Thursday 22 January 2015

Being Afraid, Being Hopeful, and Not Being Careful (Psalm 118:6)

The word 'fear' itself doesn't enter my prayers, worries, or even consciousness on a regular basis.  I've loved rollercoasters and the feeling of falling for as long as I can remember.  I've been cliff-jumping, sky-diving and bungee-jumping.  Public speaking isn't my favourite, but it doesn't paralyze me either.  I have a decent enough amount of confidence to fake confidence in most situations.  I'm terrified of snakes, mind you, but that's not an issue that rears its proverbial head much in my day-to-day.  I wouldn't generally describe myself as afraid, so I almost skipped today's verse.

But I didn't leave it out and now it won't leave me either.  I might not have the kind of fear that makes my heart race and my knees knock, but I have a nagging, subtle, beneath-the-surface fear that drowns the stirrings in my heart before they have a chance to become dreams.

I keep having these glimpses into what could be, but the fear I haven't wanted to label as fear makes me glance past them.  I don't dare dwell on them, imagine what they could be, let them grow in my dreams, or hope for them.  The fear I never acknowledged is stealing the hope I never put into words.

I want to hope.  I want to dream the mother of all dreams.  The one He put in my heart.  I want to abandon myself to a radical, foolish, careless, enormous, ridiculous hope.  Even as I type the words, I recognize the fear in that vulnerability.

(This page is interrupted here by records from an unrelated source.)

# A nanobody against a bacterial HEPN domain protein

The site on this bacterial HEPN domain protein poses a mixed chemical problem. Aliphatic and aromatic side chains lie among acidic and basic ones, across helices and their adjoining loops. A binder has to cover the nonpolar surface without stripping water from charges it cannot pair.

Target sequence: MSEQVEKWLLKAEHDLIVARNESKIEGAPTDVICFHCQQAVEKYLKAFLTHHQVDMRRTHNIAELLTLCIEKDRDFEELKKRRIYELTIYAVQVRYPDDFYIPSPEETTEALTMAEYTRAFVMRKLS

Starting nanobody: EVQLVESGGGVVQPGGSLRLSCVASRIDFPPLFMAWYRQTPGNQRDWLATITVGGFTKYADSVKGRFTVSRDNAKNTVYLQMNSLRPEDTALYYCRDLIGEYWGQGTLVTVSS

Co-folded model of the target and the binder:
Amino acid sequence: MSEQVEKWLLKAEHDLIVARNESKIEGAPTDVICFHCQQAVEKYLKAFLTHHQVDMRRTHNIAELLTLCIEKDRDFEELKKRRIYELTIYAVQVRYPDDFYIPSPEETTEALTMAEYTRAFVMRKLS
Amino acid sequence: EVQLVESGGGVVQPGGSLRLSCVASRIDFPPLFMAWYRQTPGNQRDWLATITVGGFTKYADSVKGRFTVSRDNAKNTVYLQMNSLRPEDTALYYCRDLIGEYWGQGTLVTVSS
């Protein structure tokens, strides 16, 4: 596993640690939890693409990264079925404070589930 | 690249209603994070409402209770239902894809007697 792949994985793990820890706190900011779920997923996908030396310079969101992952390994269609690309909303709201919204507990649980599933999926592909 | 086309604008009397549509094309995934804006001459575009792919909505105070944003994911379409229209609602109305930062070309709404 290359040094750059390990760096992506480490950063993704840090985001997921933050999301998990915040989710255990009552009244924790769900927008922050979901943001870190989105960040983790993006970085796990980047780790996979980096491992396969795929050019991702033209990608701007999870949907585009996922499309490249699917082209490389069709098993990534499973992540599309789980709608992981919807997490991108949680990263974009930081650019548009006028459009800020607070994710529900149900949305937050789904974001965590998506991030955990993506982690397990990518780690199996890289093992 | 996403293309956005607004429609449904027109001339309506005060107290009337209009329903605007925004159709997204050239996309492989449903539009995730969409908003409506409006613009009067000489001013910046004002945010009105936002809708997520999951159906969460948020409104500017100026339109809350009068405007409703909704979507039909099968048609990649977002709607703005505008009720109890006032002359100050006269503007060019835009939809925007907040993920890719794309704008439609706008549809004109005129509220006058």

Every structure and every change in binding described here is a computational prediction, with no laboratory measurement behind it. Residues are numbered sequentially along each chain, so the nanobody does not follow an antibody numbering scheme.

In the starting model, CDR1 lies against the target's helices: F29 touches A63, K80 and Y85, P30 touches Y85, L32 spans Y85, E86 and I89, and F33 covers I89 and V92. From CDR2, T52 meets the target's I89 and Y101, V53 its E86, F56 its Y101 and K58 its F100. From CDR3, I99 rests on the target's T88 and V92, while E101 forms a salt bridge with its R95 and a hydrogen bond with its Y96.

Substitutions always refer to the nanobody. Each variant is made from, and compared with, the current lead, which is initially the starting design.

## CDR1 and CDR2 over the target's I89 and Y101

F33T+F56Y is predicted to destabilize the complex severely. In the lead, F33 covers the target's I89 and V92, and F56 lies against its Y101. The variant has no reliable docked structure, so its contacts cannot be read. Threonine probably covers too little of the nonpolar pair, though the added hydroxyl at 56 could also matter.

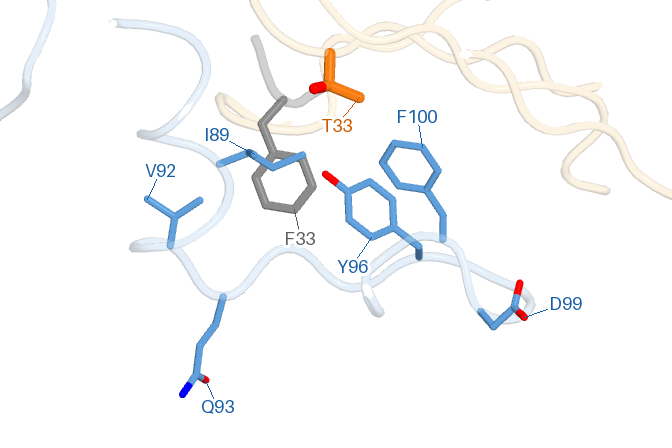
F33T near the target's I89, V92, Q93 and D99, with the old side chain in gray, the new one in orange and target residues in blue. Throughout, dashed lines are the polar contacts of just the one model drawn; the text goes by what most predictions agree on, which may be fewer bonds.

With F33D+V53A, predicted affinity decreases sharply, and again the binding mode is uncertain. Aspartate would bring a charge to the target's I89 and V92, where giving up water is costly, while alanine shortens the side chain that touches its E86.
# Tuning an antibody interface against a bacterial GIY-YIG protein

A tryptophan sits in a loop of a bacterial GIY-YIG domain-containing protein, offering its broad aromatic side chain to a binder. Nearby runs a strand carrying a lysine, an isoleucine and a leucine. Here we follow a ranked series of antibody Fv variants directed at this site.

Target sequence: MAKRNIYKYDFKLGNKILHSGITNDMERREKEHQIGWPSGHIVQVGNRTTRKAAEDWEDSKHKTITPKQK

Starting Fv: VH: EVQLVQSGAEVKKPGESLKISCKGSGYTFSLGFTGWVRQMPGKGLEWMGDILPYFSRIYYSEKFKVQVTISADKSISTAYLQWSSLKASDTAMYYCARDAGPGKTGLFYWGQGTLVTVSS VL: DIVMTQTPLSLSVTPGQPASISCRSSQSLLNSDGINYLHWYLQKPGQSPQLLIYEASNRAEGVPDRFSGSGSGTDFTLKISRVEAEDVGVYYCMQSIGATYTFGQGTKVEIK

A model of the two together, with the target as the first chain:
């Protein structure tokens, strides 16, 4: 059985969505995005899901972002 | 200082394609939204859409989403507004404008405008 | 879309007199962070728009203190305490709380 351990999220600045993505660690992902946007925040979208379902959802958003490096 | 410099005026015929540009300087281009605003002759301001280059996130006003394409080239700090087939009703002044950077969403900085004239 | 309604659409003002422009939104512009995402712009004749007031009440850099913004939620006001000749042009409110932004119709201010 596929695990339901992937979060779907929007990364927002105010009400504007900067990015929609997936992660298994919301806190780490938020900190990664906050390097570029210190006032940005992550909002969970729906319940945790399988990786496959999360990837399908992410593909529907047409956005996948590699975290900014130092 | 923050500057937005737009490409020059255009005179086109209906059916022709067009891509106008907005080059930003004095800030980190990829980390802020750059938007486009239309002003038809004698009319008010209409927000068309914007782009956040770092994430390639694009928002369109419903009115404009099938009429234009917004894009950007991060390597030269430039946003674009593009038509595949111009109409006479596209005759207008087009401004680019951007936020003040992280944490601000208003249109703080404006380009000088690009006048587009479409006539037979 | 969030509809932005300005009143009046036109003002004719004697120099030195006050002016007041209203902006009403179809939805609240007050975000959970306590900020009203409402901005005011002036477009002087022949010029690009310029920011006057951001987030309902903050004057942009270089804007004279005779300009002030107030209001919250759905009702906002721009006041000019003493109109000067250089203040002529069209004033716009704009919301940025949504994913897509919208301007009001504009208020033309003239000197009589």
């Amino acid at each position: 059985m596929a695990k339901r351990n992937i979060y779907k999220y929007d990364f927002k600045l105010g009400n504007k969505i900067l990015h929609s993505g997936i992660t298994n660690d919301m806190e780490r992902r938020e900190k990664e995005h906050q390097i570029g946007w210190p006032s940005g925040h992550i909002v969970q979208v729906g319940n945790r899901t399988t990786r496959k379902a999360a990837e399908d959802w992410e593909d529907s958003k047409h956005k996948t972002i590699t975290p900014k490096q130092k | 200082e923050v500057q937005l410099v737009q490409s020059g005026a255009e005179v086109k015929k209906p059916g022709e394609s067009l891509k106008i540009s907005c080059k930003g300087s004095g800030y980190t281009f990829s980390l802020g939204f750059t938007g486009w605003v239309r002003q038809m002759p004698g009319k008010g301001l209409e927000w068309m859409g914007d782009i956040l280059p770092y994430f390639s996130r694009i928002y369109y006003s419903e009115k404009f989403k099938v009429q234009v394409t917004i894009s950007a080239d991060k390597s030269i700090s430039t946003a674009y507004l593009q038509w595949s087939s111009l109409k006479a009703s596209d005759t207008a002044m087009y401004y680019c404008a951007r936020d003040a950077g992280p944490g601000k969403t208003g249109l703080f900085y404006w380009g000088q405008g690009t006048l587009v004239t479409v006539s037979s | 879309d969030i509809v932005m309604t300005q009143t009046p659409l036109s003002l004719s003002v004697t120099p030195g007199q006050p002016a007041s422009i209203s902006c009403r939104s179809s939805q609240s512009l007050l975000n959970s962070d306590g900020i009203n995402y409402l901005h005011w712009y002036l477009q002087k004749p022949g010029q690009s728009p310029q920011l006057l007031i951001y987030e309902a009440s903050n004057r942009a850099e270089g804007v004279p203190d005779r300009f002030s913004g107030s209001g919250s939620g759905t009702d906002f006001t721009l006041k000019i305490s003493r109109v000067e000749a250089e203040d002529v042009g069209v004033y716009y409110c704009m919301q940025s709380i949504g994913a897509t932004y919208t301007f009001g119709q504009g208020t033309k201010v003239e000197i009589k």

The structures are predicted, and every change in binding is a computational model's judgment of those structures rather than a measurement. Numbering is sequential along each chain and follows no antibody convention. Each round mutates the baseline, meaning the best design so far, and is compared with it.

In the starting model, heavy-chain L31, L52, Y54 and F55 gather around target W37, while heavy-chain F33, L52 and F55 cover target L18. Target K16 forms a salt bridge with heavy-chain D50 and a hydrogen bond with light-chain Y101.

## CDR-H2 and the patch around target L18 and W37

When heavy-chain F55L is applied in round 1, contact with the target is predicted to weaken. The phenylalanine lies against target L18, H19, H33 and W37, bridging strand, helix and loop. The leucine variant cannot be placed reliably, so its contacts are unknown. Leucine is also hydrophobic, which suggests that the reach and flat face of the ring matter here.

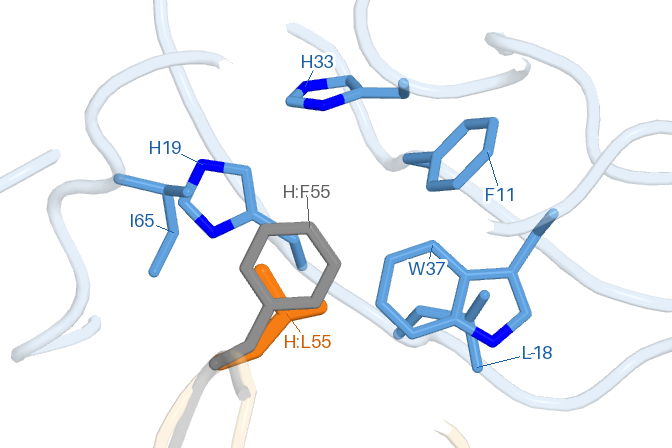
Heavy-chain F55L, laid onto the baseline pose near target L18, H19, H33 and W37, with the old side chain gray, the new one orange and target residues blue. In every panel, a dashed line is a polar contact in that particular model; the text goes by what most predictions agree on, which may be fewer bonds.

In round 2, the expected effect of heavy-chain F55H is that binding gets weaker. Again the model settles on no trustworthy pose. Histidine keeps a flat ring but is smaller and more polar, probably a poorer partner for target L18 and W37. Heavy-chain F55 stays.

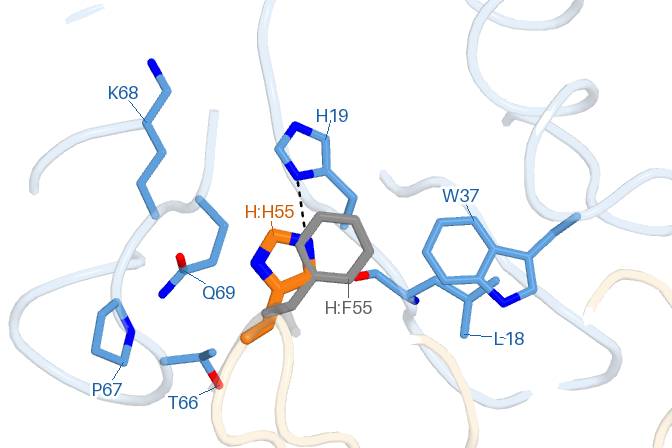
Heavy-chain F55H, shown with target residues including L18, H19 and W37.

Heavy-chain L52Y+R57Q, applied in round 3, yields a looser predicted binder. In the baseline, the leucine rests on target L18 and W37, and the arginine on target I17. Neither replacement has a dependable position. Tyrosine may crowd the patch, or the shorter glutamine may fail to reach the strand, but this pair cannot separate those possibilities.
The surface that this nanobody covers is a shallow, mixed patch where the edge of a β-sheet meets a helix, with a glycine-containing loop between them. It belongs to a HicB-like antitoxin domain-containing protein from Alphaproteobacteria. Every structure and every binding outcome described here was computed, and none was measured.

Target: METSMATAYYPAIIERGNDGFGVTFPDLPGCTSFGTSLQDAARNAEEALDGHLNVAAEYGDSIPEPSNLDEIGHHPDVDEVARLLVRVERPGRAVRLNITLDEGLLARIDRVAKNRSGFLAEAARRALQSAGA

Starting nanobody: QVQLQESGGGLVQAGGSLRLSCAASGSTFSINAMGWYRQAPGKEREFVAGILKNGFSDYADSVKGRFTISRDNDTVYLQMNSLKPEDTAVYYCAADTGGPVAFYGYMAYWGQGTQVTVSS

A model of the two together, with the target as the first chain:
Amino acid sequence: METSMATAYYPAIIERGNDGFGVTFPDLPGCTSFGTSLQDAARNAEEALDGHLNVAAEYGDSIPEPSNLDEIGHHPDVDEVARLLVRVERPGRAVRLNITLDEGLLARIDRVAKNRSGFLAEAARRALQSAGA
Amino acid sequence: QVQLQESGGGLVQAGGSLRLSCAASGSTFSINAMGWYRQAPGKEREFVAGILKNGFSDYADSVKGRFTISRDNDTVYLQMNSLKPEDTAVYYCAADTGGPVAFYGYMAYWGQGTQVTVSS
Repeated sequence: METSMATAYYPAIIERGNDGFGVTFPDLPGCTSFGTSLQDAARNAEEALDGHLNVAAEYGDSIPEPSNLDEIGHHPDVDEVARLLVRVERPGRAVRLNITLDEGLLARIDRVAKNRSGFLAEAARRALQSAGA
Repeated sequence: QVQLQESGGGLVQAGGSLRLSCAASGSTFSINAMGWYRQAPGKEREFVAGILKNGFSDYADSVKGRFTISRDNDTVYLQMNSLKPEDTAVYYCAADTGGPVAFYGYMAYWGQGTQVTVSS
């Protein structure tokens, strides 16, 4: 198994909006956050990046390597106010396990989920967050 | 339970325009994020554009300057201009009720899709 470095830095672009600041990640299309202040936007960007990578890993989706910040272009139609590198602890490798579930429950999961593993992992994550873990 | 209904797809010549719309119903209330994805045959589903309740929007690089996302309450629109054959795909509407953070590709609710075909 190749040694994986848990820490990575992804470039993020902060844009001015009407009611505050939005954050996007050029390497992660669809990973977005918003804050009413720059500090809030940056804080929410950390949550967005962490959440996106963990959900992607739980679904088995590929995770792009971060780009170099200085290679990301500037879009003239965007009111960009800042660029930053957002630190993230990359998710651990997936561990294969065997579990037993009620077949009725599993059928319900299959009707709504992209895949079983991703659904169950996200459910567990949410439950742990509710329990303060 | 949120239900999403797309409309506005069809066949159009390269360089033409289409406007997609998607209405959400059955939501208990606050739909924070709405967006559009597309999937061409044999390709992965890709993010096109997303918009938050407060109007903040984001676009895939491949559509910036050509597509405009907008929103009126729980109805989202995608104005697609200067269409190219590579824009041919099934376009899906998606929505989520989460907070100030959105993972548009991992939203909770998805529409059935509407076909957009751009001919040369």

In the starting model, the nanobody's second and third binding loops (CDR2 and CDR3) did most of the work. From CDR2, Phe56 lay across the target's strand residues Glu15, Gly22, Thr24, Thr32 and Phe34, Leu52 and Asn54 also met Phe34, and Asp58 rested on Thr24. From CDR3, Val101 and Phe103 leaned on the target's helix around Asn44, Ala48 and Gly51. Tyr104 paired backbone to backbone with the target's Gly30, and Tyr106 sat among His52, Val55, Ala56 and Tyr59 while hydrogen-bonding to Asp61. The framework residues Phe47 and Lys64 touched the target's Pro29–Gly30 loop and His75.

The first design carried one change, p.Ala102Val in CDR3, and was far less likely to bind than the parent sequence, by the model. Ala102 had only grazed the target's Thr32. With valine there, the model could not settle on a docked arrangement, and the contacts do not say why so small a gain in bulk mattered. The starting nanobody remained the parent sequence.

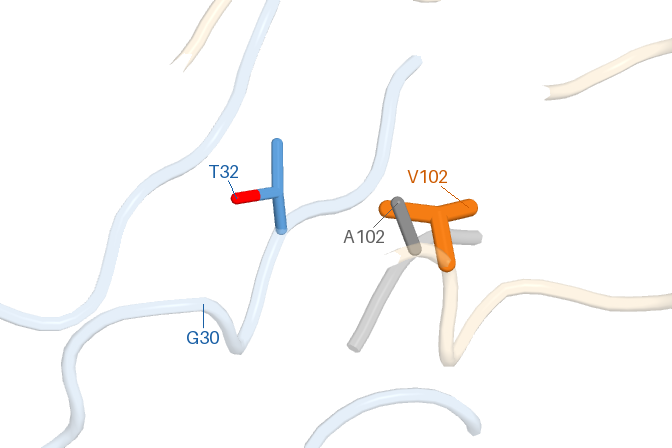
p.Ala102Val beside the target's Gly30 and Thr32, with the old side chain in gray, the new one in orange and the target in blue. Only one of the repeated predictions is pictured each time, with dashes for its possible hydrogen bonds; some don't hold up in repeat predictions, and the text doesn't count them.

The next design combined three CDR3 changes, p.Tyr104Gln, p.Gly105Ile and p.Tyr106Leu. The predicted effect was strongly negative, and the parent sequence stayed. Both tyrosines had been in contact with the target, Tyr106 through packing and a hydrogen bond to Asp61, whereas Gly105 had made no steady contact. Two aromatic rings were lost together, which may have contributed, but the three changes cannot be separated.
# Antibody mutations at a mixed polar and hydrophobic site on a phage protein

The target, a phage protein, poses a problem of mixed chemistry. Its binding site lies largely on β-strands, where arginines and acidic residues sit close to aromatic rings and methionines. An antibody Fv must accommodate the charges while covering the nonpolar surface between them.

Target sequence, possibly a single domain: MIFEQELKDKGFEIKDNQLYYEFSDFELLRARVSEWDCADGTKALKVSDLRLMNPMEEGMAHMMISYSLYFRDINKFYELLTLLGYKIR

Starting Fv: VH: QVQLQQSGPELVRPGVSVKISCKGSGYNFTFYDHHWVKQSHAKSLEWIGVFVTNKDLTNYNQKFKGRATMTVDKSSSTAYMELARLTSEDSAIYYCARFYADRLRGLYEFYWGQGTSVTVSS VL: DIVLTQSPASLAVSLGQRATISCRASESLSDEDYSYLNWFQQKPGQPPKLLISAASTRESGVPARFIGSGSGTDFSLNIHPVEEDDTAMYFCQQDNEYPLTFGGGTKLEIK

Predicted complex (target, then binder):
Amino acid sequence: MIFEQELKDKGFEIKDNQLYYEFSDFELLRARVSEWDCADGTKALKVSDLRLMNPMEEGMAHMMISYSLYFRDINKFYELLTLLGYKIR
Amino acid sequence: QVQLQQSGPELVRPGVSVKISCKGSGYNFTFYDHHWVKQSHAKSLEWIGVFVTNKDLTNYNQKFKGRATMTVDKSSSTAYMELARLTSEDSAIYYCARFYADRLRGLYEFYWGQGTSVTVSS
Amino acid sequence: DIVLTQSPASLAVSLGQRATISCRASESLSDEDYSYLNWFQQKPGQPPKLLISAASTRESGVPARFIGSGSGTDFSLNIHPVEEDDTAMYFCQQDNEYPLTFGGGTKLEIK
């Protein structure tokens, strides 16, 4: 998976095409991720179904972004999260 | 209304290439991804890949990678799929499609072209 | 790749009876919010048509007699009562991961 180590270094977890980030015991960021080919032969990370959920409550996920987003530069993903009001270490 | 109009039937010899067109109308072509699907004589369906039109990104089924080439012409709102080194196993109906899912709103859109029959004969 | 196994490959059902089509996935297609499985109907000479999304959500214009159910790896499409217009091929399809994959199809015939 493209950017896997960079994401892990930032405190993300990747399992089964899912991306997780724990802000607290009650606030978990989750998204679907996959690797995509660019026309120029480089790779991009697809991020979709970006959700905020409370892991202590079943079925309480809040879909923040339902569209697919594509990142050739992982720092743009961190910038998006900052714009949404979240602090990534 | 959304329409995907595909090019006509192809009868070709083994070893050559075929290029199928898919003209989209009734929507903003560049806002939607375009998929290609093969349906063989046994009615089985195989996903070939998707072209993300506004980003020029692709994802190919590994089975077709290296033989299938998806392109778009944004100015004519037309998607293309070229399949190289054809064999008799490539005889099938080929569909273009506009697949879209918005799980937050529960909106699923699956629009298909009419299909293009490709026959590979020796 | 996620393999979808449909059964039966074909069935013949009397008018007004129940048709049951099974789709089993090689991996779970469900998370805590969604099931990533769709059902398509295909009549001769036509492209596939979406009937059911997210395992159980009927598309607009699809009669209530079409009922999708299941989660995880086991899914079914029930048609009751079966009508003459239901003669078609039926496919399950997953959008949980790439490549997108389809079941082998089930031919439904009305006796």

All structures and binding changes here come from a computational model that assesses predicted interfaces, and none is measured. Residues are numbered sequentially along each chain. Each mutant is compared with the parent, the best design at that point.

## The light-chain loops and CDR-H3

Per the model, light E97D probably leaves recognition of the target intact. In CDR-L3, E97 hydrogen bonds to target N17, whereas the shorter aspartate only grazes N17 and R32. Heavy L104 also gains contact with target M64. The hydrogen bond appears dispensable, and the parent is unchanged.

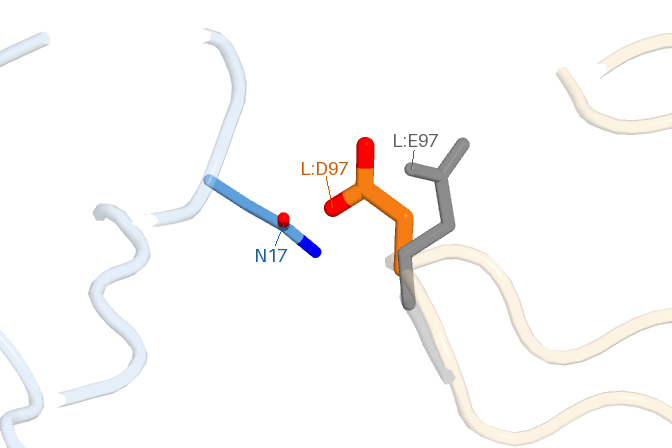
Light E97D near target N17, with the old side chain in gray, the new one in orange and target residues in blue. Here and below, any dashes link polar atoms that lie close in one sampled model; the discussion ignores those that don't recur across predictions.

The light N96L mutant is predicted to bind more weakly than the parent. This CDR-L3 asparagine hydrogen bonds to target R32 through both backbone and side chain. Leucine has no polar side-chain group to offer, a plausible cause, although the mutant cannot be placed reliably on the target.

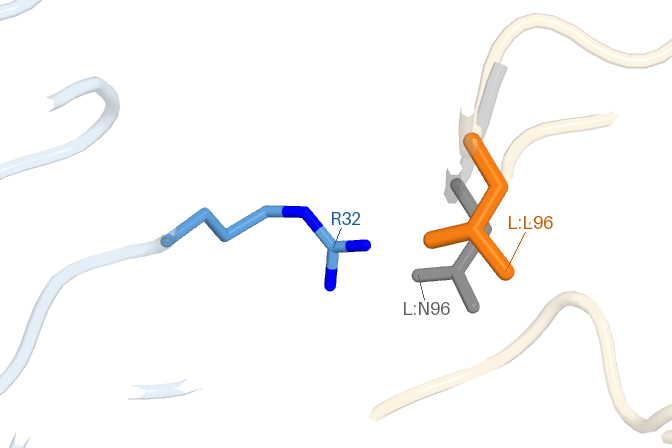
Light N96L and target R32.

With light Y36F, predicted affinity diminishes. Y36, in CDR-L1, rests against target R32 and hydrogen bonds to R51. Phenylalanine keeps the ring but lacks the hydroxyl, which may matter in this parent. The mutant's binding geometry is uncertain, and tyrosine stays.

"When I choose hope, when I choose to engage in that awkward intimacy of believing that He might say no while asking expectantly that He say yes, my heart opens in a way it never does when I’m careful. I’m forced to search Him out, to wrestle with Him. And in so doing He gets the most beautiful part of me." 
- Sara Hagerty

The Lord is with me; I will not be afraid.
What would I hope, if I wasn't being careful?
What would I hope, if I had no fear?